I could barely talk to JarlFrank through the din. I looked at the publisher's instructions again: "Paradox Interactive will be in Hall 9.1, at Booth A053. The actual demos will be given in private booths located at the end of the hall, following the aisle from our booth, outside the hall facing the hotel Dorint An der Messe Koln. " We flittered through hall 9.1 like carrier pigeons flying over a giant magnet, bouncing from wall to wall and looking out the exits in a futile attempt to figure out which side of a windowless hall was facing the hotel Dorint. Finally we turned around and asked one of the nameless interns at the Paradox booth, who told us to take the southwest exit and turn straight left. They might have just written that in the invitation to begin with. We staggered to the exit, half deaf and mentally scarred.

The Paradox booths were housed in a large white block made of sheet metal sitting on stilts above the convention grounds, so that all visitors might bask in its majesty.
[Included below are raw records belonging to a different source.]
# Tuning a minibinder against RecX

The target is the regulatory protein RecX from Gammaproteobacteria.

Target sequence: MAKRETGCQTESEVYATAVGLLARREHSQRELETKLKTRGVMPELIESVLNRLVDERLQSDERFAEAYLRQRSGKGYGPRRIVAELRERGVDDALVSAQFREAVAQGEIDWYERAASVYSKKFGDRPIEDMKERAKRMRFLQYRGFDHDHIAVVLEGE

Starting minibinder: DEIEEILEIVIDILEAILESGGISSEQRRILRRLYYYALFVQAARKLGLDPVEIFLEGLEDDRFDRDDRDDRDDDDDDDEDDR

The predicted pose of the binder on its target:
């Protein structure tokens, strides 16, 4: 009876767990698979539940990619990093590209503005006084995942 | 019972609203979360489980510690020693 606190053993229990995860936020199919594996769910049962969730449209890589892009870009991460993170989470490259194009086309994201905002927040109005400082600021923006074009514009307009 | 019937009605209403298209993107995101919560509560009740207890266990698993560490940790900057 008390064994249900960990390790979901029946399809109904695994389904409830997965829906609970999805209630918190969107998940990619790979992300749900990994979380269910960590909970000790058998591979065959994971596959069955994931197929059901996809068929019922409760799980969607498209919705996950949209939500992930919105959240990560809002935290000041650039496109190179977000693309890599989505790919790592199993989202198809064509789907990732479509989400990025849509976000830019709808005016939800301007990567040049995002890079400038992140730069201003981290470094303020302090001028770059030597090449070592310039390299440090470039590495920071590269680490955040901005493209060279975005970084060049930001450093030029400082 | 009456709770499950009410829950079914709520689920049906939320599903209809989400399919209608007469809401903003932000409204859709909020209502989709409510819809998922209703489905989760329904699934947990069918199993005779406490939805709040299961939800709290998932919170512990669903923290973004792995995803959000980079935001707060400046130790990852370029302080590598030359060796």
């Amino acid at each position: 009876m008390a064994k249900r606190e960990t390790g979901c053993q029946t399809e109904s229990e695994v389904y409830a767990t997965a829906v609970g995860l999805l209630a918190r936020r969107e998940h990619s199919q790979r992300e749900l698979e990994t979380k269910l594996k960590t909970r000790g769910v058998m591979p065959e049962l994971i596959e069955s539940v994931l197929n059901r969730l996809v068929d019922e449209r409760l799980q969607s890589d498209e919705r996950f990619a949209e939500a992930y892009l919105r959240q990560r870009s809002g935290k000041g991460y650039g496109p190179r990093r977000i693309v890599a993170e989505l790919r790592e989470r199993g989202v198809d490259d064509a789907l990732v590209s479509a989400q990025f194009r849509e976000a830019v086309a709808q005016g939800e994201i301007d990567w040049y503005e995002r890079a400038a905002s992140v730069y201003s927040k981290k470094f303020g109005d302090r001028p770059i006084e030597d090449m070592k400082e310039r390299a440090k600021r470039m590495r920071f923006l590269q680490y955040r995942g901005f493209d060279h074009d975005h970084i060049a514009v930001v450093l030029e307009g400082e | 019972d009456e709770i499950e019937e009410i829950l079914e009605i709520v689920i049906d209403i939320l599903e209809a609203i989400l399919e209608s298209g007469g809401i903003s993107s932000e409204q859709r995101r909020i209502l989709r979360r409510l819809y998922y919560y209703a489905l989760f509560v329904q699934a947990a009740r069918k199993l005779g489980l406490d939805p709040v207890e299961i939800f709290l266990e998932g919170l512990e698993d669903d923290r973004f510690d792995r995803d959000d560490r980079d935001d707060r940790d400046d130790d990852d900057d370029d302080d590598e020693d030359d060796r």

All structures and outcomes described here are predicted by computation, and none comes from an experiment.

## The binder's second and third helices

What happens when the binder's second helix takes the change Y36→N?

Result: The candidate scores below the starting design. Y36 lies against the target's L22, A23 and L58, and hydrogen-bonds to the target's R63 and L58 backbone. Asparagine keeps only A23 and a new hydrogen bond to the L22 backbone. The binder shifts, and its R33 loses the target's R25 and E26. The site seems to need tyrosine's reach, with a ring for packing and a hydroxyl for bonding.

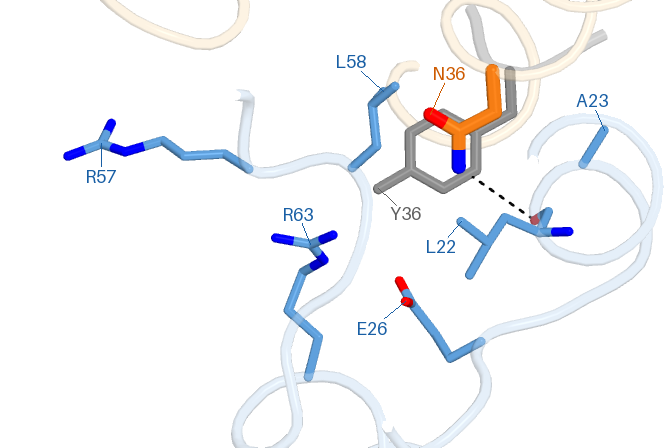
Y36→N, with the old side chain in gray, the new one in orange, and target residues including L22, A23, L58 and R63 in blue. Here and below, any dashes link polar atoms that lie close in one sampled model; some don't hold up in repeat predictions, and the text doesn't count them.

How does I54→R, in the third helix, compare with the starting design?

Unfortunately, that also meant stepping outside into the blazing sun, which our delicate German temperaments could not withstand for long. We resolved to flee to safety as soon as humanly possible. The greeters at the entance were busy with another pair of visitors, so we swiftly snuck in behind their backs and climbed up the great set of stairs to the top. Up there, we were immediately caught by a bunch of guys sitting in a cramped room resembling a cargo container, who questioned us on our credentials. Thankfully, they were just PR people, so we verbally identified ourselves as serious journalists and were promptly presented with cooled bottles of water. Now we had to wait for "the Pillars of Eternity guys", who were "just coming from dinner".
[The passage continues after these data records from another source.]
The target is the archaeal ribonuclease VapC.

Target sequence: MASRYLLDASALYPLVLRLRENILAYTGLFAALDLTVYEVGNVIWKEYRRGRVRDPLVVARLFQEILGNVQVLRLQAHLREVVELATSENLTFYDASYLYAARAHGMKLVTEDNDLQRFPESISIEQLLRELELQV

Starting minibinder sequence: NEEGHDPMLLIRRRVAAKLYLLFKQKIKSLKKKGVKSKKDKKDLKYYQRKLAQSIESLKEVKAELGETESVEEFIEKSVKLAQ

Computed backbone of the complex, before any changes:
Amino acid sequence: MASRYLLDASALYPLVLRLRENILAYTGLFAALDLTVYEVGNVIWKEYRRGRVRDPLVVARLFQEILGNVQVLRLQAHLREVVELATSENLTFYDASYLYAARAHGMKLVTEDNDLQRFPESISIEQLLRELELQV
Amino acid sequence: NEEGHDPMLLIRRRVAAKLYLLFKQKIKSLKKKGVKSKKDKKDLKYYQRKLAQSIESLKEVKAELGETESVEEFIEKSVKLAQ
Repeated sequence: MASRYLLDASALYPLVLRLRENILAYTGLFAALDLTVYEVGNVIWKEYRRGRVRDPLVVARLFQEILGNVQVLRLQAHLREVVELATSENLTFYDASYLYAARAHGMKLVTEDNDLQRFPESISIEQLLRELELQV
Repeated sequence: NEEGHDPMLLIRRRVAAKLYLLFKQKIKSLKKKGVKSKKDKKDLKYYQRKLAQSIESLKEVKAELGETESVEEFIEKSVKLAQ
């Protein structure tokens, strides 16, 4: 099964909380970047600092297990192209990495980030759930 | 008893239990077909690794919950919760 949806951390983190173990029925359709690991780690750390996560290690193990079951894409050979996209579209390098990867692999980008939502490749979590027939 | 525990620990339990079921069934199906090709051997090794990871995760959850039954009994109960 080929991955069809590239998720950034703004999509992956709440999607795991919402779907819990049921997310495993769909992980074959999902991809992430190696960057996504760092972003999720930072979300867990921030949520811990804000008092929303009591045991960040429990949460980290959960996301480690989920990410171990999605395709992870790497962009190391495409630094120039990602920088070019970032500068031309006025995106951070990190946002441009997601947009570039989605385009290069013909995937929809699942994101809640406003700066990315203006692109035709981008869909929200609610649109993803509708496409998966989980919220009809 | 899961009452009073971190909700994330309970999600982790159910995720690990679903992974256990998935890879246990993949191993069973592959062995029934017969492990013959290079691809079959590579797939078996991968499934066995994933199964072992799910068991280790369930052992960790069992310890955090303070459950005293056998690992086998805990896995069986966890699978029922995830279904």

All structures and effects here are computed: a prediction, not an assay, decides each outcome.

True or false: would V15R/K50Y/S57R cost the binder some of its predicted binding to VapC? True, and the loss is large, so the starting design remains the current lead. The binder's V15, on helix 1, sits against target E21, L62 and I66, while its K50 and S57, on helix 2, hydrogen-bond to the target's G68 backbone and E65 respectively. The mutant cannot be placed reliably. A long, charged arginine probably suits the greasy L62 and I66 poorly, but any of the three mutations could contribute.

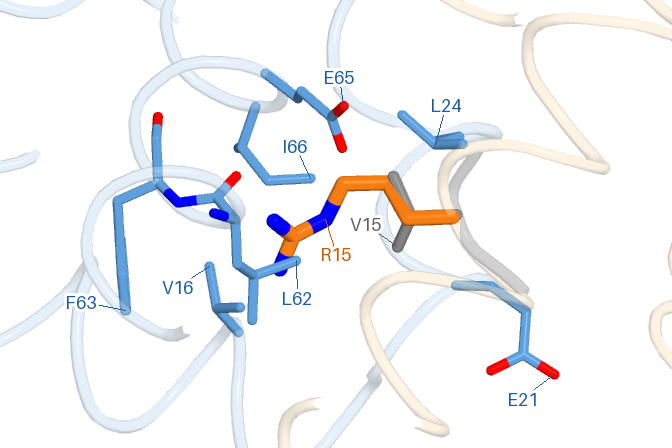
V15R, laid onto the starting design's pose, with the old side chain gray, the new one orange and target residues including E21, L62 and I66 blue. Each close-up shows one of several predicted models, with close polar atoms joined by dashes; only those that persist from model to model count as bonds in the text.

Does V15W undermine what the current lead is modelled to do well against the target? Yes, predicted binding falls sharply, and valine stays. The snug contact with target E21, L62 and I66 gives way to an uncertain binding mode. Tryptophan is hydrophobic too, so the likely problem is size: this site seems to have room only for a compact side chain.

We still didn't know who exactly we were meeting, so it was pointless to speculate about the wonders that might await us. Instead we struck up a conversation with another attendee, a sweet guy from Munich whose company made children's games. He had a personal interest in Hearts of Iron 4, and had decided to come visit the devs in his spare time. He also, inexcplicably, thought that we were Dutch. He seemed an innocent man with an untarnished soul, but we eventually got to talking about hardcore turn based games, the word "grognards" was mentioned, and before he knew it, we'd exchanged business cards (ours was just a handwritten scribble of our front page address - maybe we should do a community contest for a proper Codex Calling Card). In retrospect, I feel rather bad about sending any mentally stable person to the Codex front page, so I want to mention his company (Studio 100 Media) here to give him some exposure in recompense. He would ultimately prove to be the most interesting person we'd meet during our stay at Paradox.